Retrieve every line from the records in which the word "MRTDKKMESFIYYANLASNAERAKRFSLAEDLWNKAALYSSNGYNIEWAYNRMSFCKKQKDLIFYQTS" occurs.

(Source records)
====
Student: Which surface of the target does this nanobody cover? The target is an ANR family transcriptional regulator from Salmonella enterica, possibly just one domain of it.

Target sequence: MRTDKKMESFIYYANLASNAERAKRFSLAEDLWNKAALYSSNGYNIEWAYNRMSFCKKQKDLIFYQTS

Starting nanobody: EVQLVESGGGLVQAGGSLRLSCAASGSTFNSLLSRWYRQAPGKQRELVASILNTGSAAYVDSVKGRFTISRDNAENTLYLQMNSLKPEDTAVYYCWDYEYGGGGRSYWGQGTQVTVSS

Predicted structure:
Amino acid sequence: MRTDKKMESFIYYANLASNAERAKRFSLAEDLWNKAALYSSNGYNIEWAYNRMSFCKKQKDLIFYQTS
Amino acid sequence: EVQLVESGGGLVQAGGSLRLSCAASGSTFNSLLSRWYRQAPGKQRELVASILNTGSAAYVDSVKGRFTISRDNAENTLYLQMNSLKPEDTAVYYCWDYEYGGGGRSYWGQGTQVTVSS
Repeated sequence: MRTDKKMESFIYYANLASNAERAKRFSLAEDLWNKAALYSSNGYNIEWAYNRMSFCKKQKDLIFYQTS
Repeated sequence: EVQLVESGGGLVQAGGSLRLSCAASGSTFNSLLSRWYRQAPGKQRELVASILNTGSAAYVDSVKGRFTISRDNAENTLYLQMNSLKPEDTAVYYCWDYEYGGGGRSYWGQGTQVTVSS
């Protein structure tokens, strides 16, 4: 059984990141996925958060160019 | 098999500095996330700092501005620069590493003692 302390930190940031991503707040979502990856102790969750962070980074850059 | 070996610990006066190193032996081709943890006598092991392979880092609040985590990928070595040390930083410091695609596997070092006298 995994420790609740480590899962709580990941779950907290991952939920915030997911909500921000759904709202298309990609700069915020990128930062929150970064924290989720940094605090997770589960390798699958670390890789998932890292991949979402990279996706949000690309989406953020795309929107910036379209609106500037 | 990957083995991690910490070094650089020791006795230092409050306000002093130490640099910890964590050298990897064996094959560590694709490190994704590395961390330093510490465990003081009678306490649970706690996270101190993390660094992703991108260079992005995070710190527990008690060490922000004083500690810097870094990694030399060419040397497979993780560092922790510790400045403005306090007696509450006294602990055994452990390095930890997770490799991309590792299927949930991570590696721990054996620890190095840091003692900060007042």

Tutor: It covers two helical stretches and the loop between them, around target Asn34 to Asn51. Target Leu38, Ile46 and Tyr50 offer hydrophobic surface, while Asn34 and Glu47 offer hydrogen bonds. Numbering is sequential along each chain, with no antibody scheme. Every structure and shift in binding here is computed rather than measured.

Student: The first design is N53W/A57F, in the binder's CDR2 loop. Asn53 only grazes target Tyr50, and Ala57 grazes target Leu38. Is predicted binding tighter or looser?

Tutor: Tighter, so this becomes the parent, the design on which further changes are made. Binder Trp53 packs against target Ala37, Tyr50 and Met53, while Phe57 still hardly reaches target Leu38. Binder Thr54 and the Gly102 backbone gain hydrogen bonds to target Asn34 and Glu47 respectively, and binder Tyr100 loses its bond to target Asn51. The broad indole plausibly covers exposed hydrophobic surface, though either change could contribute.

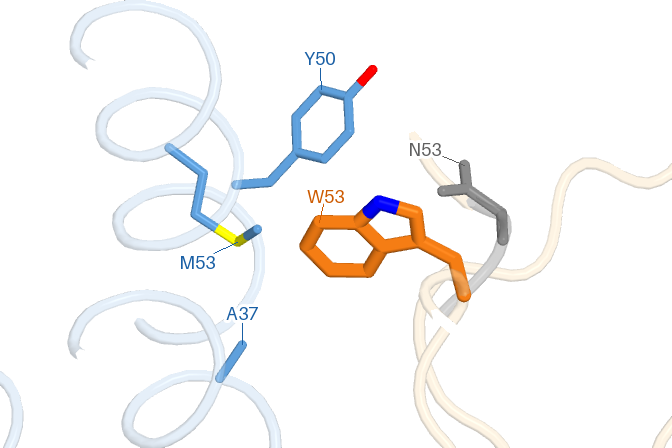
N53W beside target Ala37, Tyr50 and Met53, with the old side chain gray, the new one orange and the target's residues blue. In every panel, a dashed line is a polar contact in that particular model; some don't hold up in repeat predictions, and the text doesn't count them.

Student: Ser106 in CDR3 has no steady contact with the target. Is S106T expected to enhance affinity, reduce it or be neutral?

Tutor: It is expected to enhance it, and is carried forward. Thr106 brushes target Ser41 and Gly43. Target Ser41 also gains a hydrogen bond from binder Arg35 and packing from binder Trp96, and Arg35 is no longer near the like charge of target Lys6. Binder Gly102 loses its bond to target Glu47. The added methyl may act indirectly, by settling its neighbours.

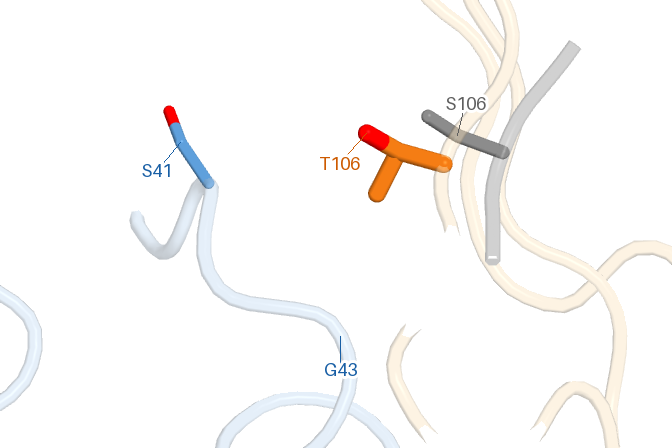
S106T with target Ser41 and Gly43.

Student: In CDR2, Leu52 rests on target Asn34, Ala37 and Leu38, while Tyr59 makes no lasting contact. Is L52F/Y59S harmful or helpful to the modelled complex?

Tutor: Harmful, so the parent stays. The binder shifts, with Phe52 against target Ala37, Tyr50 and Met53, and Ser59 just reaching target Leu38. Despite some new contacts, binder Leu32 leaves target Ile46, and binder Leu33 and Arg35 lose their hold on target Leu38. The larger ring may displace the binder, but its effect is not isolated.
====
» Solution to this exercise:
Target sequence: MRTDKKMESFIYYANLASNAERAKRFSLAEDLWNKAALYSSNGYNIEWAYNRMSFCKKQKDLIFYQTS
Amino acid sequence: MRTDKKMESFIYYANLASNAERAKRFSLAEDLWNKAALYSSNGYNIEWAYNRMSFCKKQKDLIFYQTS
Repeated sequence: MRTDKKMESFIYYANLASNAERAKRFSLAEDLWNKAALYSSNGYNIEWAYNRMSFCKKQKDLIFYQTS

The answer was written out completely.